Your assignment:
The records sit below. Return every line in them that holds the word "strength".

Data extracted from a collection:
━━━━━━━━━━━━━━━━━━━━

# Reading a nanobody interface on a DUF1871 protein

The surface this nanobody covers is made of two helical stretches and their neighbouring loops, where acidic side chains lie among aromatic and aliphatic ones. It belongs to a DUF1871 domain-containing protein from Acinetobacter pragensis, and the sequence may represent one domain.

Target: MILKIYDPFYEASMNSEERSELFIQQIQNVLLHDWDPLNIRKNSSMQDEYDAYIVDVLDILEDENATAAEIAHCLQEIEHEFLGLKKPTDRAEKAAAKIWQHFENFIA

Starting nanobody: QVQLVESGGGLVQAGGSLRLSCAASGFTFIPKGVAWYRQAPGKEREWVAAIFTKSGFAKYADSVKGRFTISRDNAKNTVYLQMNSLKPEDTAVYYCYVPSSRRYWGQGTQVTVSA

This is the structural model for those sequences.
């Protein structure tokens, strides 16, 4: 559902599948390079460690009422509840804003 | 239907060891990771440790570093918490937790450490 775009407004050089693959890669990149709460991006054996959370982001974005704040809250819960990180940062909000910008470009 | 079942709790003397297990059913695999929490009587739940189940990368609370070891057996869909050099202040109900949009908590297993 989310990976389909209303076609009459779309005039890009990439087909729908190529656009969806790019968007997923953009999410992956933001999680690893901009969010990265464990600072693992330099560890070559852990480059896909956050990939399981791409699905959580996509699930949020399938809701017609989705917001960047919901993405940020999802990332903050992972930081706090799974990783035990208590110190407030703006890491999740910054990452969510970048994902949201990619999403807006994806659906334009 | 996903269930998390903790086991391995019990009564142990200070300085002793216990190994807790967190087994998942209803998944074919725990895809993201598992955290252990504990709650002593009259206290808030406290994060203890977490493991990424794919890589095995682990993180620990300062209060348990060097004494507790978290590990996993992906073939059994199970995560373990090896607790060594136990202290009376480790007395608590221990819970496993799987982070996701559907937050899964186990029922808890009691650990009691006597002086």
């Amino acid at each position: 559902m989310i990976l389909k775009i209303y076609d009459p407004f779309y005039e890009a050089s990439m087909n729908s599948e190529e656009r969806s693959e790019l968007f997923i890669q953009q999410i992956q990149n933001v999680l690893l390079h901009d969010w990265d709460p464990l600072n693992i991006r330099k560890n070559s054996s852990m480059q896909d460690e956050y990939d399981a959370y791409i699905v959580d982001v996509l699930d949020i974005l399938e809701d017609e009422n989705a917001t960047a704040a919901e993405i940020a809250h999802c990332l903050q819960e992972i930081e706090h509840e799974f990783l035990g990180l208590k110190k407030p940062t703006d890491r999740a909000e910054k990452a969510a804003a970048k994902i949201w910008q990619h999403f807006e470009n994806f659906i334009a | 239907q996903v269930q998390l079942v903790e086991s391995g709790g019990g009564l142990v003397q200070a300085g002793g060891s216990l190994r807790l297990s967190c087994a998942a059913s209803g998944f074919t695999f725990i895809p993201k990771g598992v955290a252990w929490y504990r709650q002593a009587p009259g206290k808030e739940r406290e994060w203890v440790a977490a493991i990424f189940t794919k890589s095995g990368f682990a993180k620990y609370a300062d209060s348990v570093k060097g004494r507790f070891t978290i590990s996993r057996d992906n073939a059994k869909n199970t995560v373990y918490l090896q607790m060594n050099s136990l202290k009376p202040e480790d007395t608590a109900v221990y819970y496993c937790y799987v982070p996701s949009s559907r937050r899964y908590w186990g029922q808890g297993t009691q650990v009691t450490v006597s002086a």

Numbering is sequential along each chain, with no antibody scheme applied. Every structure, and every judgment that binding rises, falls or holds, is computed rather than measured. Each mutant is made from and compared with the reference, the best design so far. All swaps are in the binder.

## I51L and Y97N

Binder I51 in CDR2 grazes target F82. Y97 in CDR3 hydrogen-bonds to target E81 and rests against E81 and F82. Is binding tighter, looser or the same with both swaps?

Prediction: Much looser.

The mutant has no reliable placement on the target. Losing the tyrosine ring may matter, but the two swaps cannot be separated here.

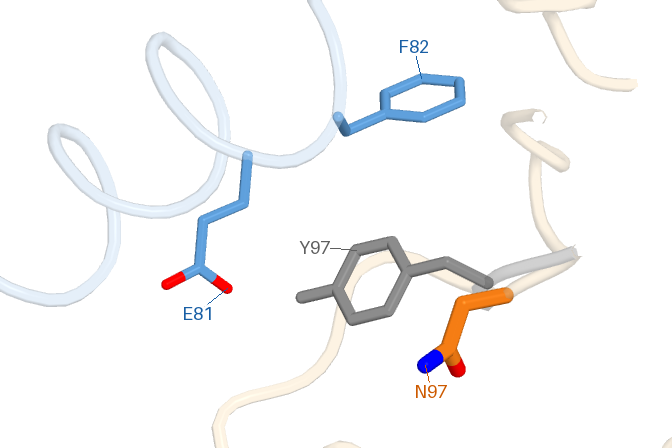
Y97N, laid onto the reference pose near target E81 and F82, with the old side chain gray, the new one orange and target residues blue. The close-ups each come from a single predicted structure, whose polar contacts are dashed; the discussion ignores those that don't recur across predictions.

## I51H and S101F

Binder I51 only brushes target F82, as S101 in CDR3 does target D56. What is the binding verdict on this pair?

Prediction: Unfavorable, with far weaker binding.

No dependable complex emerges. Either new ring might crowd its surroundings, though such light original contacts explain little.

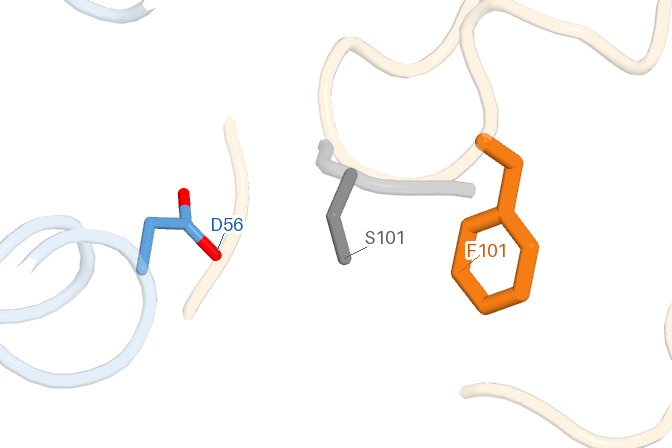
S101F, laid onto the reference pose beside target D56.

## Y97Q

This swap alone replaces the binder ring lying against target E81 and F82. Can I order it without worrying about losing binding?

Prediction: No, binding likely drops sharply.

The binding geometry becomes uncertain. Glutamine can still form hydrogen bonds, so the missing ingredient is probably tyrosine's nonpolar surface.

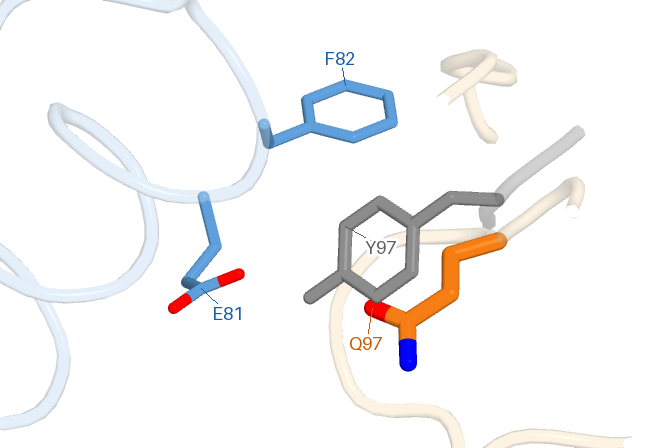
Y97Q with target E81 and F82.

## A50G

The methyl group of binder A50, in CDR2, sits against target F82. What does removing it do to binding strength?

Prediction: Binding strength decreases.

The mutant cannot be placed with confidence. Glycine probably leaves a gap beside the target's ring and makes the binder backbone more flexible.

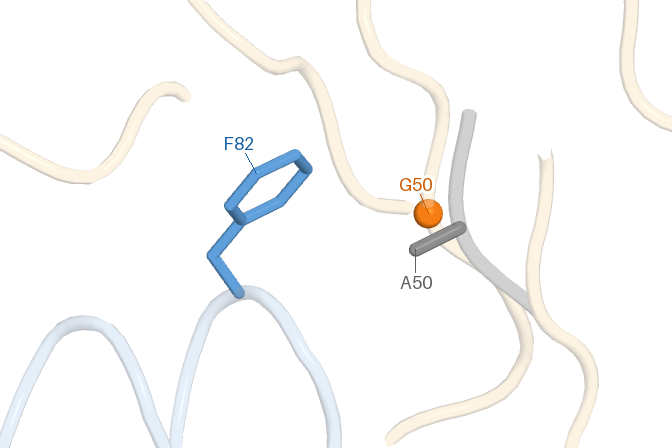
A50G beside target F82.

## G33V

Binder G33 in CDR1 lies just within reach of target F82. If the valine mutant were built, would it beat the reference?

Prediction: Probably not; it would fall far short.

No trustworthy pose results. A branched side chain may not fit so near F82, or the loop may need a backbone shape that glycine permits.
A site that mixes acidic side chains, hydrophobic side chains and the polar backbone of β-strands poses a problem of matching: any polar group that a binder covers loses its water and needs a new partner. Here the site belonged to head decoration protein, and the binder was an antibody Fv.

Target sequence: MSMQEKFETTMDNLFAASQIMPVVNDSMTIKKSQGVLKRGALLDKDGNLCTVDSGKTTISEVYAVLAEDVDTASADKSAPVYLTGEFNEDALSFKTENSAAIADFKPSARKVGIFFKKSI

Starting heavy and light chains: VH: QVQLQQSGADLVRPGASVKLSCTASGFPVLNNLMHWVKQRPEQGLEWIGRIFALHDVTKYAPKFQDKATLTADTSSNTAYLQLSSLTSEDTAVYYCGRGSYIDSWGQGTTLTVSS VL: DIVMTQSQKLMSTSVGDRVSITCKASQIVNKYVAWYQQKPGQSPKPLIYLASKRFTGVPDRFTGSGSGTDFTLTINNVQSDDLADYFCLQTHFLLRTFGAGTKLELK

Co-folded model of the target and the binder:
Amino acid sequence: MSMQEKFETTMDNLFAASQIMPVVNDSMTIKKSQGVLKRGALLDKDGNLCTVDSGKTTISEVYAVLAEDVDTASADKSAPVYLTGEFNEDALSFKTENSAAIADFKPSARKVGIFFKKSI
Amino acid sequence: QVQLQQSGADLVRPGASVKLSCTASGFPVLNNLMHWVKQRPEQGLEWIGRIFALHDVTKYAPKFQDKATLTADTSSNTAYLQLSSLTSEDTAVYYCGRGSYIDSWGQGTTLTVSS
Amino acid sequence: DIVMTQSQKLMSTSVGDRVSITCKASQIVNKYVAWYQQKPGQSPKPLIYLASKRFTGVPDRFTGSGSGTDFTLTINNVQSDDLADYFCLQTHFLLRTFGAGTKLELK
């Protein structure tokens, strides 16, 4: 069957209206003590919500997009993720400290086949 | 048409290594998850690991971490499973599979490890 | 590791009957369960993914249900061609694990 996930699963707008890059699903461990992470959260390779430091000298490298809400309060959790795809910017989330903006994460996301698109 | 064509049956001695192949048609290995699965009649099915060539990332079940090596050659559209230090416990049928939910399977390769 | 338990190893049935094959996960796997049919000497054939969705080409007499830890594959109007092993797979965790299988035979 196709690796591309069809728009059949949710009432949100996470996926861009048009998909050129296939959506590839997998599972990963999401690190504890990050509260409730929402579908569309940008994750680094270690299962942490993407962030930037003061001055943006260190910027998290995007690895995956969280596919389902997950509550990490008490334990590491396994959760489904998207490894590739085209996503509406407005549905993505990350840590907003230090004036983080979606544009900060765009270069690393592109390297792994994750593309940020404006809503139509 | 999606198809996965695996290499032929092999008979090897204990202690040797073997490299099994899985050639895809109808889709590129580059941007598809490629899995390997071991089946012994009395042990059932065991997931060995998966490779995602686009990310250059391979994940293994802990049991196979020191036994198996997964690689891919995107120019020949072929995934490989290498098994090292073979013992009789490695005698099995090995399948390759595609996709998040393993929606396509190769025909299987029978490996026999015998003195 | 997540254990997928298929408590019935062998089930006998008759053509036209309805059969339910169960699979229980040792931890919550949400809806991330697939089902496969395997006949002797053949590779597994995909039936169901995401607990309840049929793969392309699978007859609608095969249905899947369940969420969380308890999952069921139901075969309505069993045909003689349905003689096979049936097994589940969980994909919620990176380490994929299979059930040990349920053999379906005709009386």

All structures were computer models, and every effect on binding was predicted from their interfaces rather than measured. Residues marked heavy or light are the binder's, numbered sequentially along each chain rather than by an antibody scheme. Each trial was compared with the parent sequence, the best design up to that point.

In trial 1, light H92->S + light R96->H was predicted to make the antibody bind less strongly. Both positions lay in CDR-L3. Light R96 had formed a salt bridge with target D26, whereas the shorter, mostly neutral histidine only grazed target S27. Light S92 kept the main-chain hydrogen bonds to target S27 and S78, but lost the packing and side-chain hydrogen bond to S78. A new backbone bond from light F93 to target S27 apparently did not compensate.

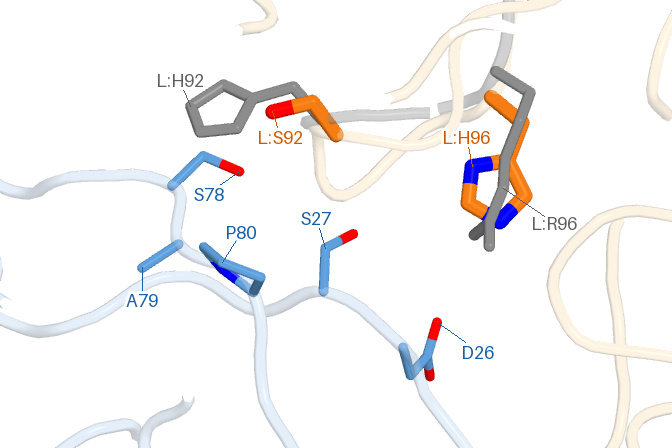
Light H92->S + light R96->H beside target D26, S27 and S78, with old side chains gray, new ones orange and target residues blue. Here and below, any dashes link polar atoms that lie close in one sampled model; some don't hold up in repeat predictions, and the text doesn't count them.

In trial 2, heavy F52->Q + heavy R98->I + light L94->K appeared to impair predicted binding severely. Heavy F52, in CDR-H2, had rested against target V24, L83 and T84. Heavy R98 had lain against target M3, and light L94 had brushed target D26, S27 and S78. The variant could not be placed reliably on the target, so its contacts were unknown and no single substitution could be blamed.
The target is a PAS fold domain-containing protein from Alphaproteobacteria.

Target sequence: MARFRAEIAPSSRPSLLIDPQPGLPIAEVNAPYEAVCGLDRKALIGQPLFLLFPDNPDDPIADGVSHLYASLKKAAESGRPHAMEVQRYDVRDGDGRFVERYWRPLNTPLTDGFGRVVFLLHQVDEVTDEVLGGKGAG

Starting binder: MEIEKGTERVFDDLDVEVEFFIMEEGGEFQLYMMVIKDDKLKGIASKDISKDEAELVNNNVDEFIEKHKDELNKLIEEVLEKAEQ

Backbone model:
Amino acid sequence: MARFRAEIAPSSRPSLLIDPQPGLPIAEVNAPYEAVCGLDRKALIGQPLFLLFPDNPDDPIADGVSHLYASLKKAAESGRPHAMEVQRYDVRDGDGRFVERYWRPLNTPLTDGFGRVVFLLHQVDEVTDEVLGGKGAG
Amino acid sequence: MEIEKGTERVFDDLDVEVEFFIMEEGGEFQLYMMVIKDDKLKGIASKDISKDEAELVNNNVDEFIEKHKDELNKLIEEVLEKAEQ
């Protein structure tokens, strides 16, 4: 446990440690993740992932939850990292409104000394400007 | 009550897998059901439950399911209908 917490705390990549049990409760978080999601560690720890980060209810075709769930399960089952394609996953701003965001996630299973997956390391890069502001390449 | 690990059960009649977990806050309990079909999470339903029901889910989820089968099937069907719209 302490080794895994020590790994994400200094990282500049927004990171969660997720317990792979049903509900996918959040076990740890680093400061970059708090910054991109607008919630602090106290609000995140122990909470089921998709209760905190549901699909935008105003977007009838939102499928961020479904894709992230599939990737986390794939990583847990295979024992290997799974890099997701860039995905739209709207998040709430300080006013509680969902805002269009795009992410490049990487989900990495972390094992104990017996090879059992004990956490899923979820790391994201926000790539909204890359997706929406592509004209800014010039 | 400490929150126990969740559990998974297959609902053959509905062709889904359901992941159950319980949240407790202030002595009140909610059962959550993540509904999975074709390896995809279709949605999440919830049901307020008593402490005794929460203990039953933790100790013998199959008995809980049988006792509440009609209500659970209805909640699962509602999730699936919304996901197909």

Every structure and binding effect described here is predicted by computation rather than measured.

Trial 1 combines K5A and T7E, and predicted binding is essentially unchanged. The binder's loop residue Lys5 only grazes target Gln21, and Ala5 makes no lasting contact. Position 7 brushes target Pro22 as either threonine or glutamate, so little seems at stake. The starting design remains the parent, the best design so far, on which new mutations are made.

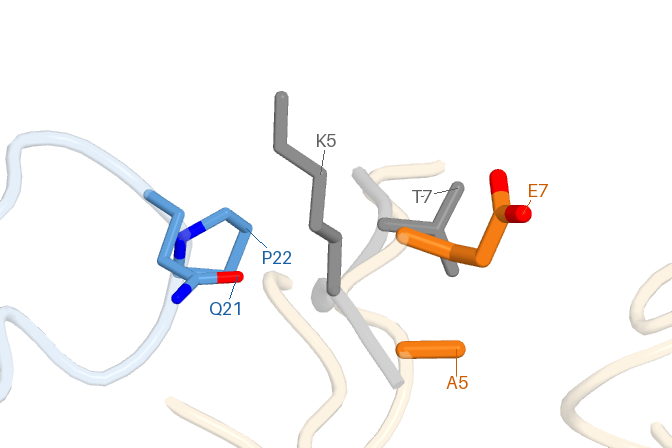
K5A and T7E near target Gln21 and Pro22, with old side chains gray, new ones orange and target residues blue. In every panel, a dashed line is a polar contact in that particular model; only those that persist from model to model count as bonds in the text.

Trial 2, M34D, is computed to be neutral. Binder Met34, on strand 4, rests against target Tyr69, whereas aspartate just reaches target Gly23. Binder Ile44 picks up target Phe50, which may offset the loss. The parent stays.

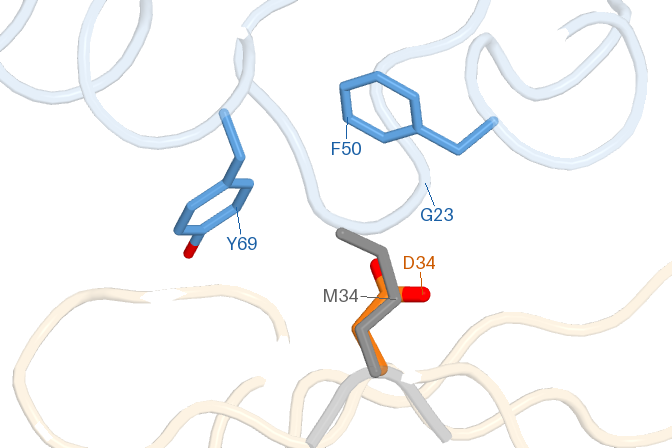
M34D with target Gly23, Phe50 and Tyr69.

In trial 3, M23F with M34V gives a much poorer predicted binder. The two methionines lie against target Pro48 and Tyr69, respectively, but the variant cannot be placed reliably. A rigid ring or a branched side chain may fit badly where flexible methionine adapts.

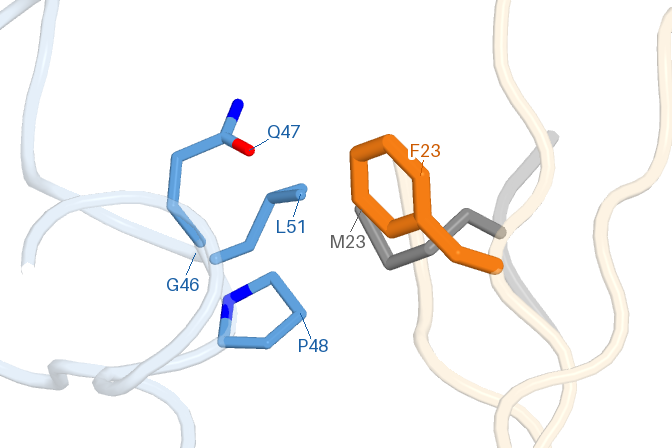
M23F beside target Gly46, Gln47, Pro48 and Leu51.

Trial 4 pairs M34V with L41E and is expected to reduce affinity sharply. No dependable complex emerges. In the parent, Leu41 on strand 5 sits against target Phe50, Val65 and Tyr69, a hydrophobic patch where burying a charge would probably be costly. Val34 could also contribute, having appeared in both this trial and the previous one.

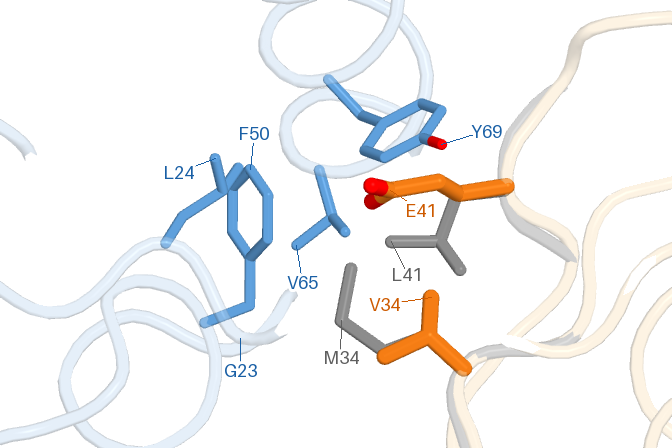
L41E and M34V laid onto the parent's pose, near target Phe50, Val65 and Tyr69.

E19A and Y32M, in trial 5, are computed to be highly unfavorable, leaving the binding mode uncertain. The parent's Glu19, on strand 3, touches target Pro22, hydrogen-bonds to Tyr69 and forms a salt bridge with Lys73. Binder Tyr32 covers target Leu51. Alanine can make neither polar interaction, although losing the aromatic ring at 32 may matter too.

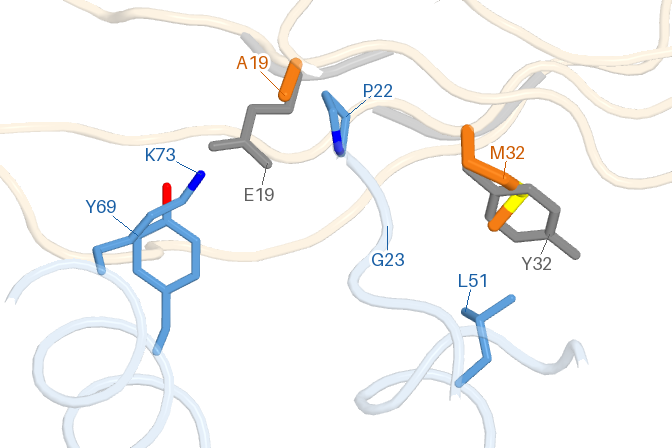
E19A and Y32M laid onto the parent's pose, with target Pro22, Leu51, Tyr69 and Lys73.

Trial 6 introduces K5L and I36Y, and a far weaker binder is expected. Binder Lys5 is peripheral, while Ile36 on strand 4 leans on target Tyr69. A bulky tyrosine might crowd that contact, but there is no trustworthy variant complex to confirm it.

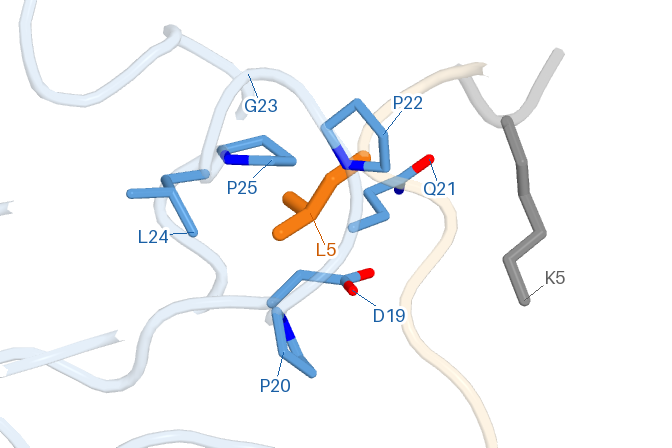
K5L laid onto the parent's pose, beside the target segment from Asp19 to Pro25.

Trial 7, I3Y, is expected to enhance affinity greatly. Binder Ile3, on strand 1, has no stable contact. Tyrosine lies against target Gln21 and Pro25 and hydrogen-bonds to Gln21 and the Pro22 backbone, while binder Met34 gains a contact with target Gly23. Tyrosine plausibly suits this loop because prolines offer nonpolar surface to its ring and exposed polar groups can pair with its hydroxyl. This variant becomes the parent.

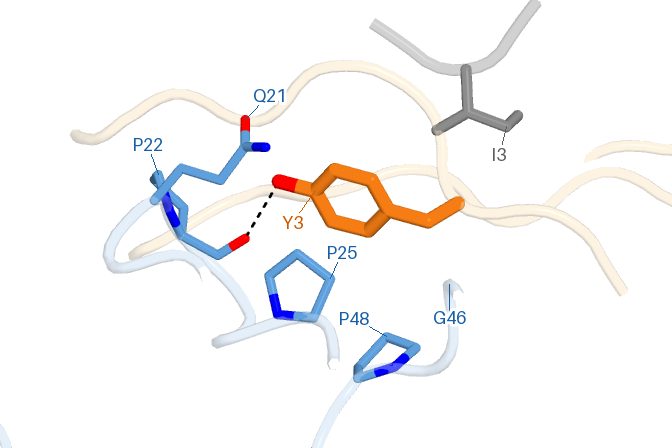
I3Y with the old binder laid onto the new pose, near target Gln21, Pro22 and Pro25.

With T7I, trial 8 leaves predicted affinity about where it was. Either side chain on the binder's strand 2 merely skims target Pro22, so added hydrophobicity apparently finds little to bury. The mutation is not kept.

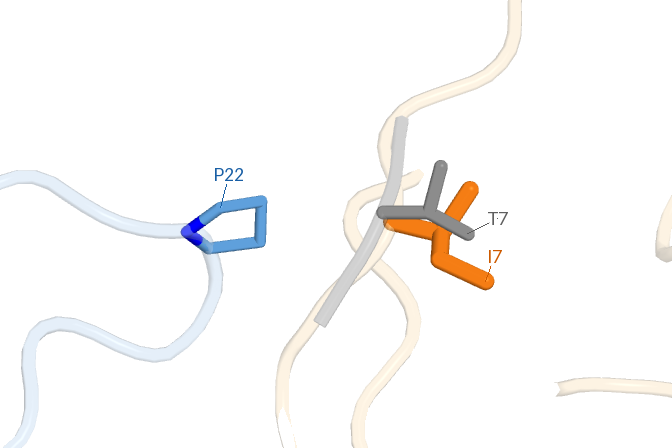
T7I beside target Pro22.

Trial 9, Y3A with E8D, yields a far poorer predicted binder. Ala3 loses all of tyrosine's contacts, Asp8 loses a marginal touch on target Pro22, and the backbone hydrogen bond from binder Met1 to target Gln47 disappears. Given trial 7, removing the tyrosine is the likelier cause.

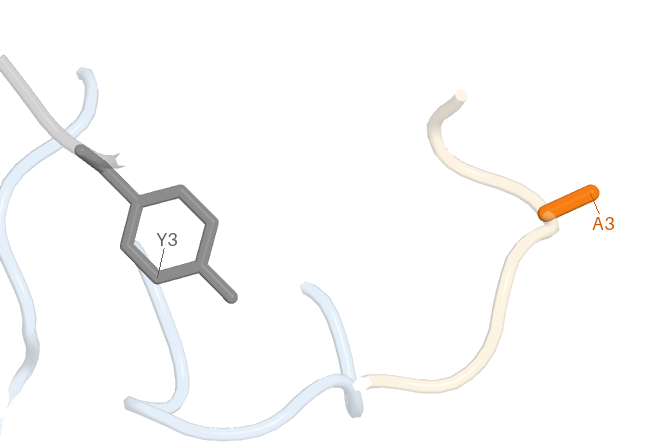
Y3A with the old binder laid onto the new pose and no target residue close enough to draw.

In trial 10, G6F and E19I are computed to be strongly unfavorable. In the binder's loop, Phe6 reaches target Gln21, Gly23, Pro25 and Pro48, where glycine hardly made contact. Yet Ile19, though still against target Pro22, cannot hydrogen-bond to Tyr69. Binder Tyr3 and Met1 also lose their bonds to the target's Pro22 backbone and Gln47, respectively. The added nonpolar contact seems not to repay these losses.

━━━━━━━━━━━━━━━━━━━━

Expected answer:
The methyl group of binder A50, in CDR2, sits against target F82. What does removing it do to binding strength?
Prediction: Binding strength decreases.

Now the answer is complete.